The European Union assembly adopted a highly critical evaluation of Turkey’s progress towards EU entry conditions, ahead of a decision in December by EU leaders on whether the long-delayed talks should start.

"Settlement of the Cyprus conflict is an essential condition for progress on Turkey’s EU membership application," MEPs also said in adopting the report by 211 votes for, 84 against with 90 abstentions.

Turkey has been an EU candidate since 1999, but is the only country among 13 states not to have begun accession talks. It has launched a raft of reforms that it says should be enough to finally start negotiations.

The European Parliament, however, said the largely Muslim country should notably adopt a brand-new constitution to show it was serious about joining the EU.

It said that "absolute priority should be given to the political criteria" of EU membership before the accession talks can begin.

"A modern constitution may form the basis for the modernisation of the Turkish state," the author of the parliament’s report, Dutch conservative Arie Oostlander, said.

The legislature praised the EU-oriented reforms already enacted in Turkey — including some taboo-breaking constitutional amendments — but said implementation on the ground was lagging behind.

EU Enlargement Commissioner Guenter Verheugen, who has been largely sympathetic to Turkey’s EU bid provided it can meet the tough entry criteria, underlined the point.

"Changes in legislation are not enough," the German official told the parliament.

"We have to see changes in practise as well. Again and again, we get reports that the process of reform is being accepted only hesitantly by local administrations," he said.

MEPs also castigated Turkey for "the continuing influence of the army in politics, business, culture and education, continuing torture practices and mistreatment, the intimidation of human rights defenders, the discrimination of religious minorities and the fact that trade union freedom is not fully guaranteed".

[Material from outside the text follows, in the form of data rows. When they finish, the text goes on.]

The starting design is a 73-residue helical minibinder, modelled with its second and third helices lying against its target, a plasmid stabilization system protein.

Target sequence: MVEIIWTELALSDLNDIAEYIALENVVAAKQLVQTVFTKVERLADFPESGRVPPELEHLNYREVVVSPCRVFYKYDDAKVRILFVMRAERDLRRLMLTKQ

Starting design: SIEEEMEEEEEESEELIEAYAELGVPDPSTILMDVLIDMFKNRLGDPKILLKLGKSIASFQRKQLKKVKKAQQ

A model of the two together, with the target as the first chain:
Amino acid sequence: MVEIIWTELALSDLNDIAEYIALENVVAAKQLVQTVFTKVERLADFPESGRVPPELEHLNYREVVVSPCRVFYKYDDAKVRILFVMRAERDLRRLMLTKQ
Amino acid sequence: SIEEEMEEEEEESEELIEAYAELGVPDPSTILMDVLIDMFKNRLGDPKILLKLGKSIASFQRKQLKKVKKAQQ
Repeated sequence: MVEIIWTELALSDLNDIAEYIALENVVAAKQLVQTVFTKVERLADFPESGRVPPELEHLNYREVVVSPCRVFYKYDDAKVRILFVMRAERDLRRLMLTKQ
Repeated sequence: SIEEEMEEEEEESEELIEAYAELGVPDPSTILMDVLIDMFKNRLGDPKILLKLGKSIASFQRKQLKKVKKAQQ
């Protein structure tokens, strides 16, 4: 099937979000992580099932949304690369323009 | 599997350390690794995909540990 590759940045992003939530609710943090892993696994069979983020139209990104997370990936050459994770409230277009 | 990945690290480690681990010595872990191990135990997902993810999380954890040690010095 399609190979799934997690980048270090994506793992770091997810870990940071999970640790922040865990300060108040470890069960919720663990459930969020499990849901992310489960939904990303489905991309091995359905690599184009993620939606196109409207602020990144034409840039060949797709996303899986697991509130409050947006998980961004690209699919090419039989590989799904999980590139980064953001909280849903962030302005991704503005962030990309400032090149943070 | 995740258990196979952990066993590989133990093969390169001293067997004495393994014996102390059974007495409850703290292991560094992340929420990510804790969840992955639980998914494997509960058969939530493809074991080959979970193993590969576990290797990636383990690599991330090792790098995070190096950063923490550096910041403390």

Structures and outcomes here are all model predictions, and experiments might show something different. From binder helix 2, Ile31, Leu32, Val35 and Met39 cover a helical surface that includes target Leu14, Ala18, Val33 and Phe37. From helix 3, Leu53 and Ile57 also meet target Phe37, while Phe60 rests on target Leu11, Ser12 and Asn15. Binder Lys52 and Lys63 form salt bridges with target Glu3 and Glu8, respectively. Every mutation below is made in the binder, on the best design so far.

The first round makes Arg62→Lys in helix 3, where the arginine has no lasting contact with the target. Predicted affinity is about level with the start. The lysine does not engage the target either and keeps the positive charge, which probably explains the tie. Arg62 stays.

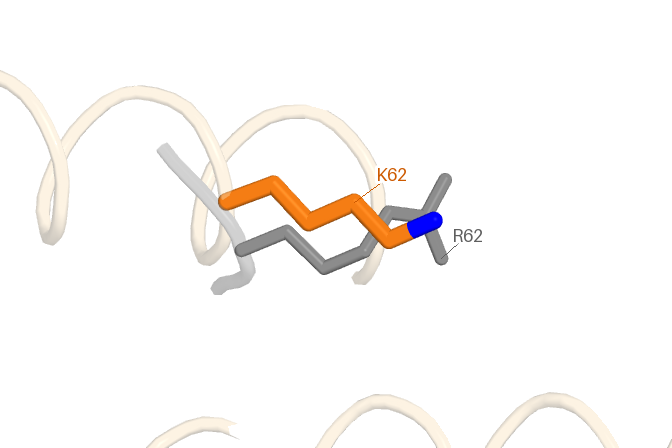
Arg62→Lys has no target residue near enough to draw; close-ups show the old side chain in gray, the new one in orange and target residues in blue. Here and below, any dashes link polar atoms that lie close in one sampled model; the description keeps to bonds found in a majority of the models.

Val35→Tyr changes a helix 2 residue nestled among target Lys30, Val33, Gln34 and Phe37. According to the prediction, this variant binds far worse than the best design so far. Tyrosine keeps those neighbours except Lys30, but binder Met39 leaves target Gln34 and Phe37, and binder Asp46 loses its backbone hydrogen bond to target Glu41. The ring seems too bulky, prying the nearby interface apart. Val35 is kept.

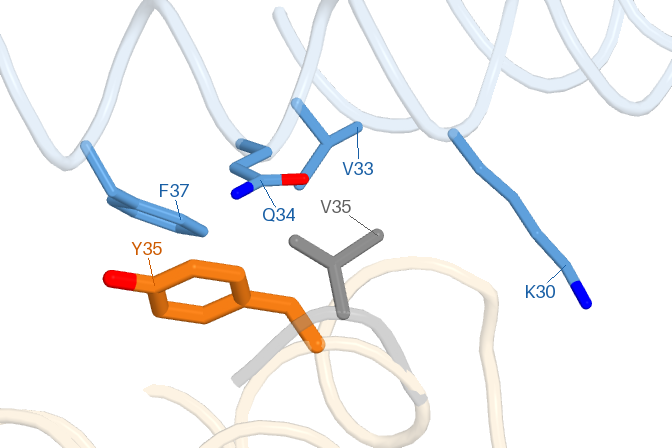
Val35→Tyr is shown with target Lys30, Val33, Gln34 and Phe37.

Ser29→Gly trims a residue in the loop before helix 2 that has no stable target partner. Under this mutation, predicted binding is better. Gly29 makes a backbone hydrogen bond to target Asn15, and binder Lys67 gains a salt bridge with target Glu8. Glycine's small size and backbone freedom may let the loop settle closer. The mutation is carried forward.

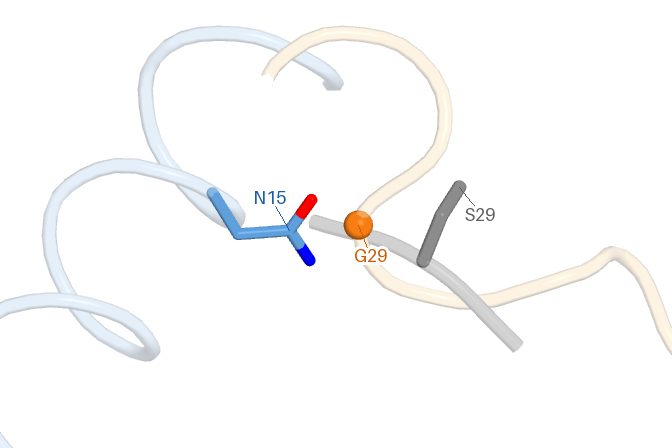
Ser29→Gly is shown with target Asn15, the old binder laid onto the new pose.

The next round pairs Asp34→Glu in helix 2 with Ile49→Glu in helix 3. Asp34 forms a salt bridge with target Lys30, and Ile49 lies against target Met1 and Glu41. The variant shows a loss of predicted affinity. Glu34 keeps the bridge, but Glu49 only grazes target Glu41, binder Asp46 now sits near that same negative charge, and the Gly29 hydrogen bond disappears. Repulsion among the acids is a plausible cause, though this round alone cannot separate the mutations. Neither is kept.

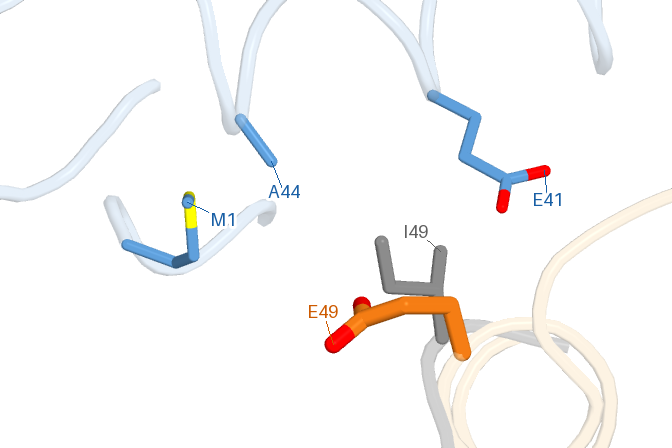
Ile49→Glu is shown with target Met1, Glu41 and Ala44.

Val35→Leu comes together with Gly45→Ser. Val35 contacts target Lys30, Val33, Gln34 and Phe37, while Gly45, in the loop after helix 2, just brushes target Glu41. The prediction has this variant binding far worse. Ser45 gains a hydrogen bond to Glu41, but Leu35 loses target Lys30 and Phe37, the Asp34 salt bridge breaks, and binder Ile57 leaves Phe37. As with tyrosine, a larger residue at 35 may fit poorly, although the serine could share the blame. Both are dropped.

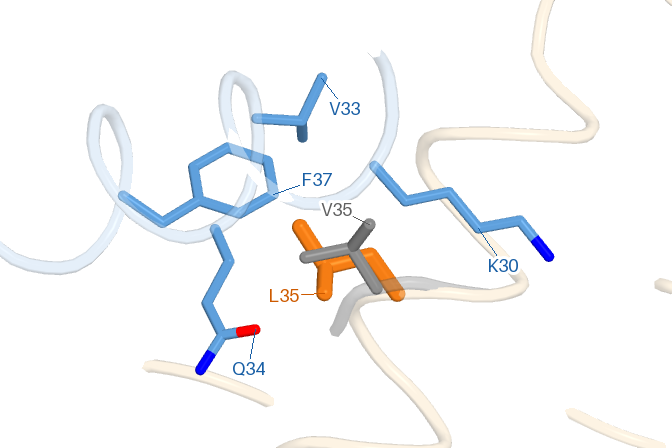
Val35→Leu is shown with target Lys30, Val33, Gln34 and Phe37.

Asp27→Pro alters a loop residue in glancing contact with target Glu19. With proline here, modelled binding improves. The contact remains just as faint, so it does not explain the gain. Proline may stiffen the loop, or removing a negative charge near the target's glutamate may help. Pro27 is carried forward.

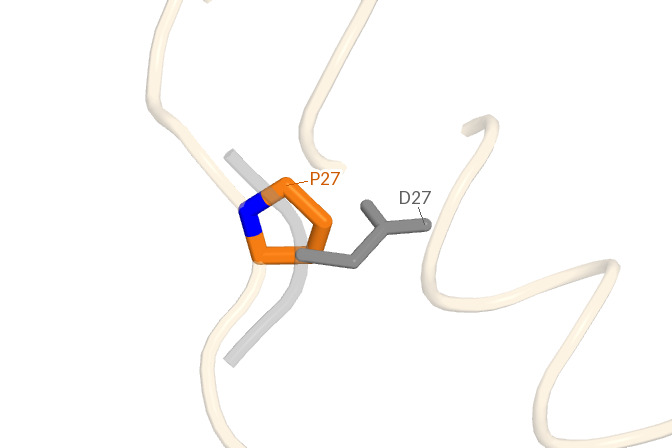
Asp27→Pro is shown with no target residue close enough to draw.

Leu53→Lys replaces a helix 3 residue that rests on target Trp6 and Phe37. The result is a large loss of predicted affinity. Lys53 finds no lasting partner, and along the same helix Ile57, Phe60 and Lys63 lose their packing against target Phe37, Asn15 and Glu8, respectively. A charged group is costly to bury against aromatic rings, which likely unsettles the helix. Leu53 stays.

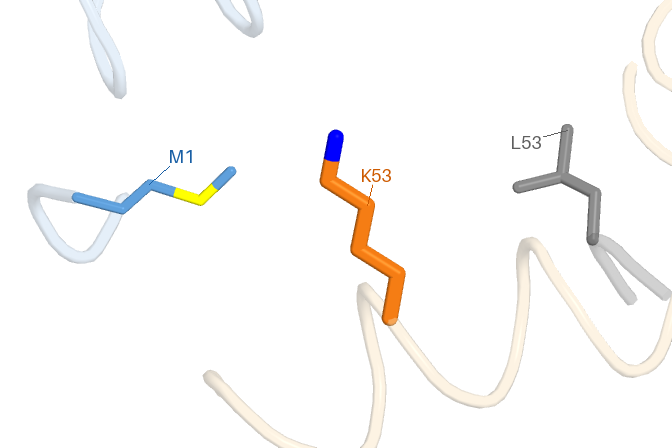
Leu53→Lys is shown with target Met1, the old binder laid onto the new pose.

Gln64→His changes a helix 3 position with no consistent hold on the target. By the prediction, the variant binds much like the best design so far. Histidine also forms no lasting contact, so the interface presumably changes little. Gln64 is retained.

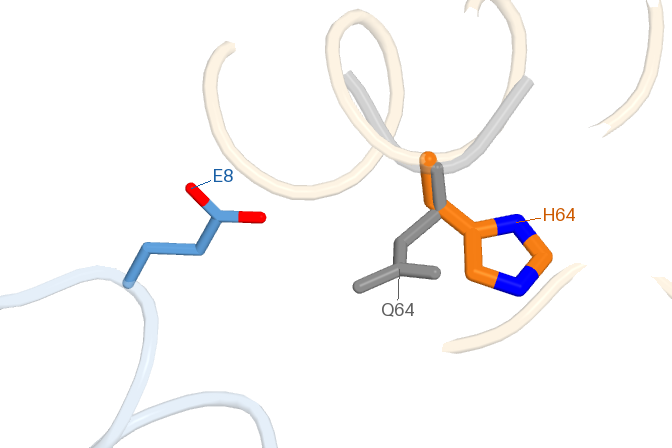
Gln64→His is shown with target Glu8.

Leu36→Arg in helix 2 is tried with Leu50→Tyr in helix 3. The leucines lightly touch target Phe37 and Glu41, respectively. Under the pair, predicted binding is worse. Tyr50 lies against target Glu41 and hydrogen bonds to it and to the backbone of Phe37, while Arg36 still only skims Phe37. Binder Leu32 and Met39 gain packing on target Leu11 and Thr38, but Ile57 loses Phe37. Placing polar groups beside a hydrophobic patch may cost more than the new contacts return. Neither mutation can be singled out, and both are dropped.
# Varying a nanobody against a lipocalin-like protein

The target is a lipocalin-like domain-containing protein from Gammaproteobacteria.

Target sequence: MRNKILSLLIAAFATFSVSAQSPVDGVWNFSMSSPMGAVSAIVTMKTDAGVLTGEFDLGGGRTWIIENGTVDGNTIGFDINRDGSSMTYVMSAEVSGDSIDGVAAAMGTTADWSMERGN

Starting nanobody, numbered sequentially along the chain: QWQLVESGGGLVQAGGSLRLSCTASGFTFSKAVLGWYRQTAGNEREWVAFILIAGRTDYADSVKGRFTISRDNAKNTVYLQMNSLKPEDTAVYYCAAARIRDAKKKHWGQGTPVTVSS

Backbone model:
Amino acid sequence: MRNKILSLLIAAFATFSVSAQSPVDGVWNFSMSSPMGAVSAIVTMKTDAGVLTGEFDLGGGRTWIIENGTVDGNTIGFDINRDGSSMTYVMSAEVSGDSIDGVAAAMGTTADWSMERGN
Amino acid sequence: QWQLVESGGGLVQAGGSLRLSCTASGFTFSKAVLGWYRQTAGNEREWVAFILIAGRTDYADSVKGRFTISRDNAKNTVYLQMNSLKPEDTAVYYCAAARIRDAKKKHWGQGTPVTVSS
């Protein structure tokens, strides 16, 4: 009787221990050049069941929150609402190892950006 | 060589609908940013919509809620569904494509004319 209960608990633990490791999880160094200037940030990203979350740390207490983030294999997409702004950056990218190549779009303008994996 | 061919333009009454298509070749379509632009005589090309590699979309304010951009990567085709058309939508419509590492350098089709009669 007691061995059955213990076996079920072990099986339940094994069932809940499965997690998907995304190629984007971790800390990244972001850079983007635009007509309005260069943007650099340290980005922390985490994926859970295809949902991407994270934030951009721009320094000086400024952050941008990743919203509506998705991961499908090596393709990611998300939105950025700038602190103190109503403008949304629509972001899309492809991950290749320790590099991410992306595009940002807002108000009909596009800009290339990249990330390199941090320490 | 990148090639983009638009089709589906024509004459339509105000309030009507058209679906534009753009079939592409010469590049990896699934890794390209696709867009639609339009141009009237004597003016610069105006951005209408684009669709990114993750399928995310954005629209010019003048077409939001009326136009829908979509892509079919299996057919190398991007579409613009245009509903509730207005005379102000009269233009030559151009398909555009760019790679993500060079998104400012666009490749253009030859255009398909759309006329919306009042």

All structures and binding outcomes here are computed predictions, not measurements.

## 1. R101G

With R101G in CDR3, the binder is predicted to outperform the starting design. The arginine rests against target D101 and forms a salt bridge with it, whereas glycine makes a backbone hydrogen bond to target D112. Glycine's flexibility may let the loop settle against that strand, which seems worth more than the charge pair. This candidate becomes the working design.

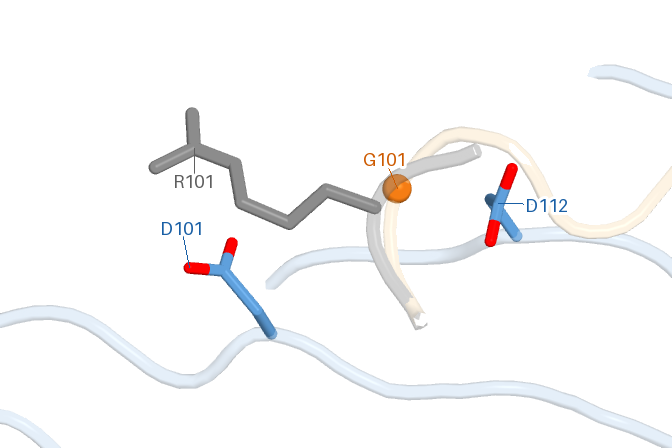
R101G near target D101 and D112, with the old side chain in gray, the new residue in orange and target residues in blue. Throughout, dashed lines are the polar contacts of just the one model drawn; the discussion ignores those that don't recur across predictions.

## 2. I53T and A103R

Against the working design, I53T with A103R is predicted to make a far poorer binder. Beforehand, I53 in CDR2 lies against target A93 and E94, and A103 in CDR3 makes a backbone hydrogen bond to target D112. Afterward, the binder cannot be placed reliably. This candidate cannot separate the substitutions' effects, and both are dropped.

They singled out the detention of four activists including Leyla Zana, who were sentenced to 15 years in jail in a much-criticised verdict in 1994 for collaborating with armed Kurdish rebels.

Zana has become something of a cause celebre for the European Parliament, which awarded her its Sakharov prize for human rights in 1995.

The parliament also called on the European Commission, which will deliver a crucial review of Turkey’s EU bid in October, "to take account of the EU’s capacity to absorb new member states".

Ten more countries are due to join the EU on May 1 followed, possibly, by Bulgaria and Romania in 2007.

Many conservative voices who object to Turkey joining have questioned whether the EU could absorb a vast country that straddles Europe and Asia.

But the parliament rejected an amendment promoted by right-wing deputies, including from French President Jacques Chirac’s UMP party, for Turkey to be offered a "privileged partnership" with the EU rather than full membership.